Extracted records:

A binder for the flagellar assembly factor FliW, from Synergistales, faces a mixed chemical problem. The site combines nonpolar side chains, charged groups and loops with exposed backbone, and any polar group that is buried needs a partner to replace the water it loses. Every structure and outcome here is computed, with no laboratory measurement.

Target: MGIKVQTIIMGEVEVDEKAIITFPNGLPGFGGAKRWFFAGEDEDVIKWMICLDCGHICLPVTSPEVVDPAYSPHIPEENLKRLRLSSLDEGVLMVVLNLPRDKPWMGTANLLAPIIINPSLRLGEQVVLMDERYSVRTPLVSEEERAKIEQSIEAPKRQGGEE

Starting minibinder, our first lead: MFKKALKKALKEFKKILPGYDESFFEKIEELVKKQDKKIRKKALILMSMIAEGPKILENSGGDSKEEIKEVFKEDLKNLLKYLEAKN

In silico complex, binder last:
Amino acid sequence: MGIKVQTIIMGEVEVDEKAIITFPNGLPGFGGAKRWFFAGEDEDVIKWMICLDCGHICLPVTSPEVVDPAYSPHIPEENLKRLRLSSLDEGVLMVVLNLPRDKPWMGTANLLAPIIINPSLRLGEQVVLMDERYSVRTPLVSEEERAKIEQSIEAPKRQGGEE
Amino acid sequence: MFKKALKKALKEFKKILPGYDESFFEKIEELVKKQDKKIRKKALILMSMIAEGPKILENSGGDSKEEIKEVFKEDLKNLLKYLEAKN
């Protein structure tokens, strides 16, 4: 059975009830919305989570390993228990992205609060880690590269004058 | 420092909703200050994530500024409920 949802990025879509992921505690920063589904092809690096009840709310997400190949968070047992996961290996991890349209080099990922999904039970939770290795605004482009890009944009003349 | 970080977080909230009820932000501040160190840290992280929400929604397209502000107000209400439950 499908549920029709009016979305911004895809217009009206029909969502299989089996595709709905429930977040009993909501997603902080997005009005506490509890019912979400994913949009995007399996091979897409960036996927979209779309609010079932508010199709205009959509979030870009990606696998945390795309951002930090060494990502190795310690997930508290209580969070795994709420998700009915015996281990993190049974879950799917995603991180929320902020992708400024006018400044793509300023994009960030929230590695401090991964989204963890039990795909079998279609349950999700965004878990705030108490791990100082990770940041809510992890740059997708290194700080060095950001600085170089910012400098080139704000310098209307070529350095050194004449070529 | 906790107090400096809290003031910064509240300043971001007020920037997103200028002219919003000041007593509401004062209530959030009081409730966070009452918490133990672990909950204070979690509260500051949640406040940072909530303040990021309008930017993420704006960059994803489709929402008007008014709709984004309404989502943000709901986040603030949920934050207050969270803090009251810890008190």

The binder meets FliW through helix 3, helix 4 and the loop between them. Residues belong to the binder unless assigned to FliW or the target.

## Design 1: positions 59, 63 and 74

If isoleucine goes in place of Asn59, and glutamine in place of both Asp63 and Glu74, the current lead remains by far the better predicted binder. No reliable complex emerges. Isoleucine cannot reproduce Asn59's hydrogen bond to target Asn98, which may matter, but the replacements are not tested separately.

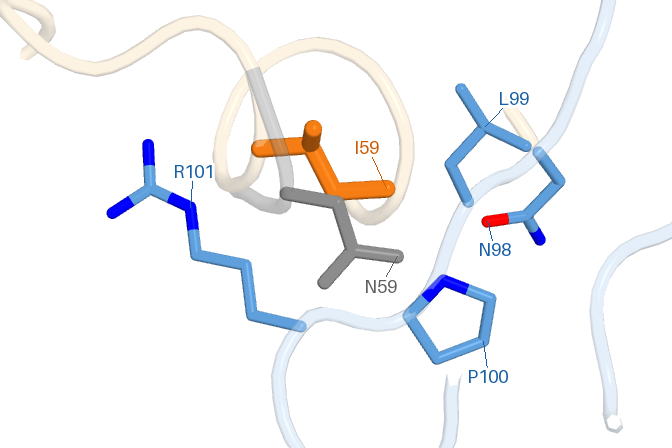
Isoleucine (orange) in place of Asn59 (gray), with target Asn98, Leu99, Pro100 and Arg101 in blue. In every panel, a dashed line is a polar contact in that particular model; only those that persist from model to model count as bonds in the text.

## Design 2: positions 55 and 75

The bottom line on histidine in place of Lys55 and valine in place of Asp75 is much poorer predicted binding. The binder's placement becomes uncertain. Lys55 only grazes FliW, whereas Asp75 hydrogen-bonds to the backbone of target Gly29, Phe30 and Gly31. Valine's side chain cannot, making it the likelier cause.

_EXERCISE OBJECTIVE_: Locate and copy each line in the data above that includes the word "cannot".

_RESULT_:
If isoleucine goes in place of Asn59, and glutamine in place of both Asp63 and Glu74, the current lead remains by far the better predicted binder. No reliable complex emerges. Isoleucine cannot reproduce Asn59's hydrogen bond to target Asn98, which may matter, but the replacements are not tested separately.
The bottom line on histidine in place of Lys55 and valine in place of Asp75 is much poorer predicted binding. The binder's placement becomes uncertain. Lys55 only grazes FliW, whereas Asp75 hydrogen-bonds to the backbone of target Gly29, Phe30 and Gly31. Valine's side chain cannot, making it the likelier cause.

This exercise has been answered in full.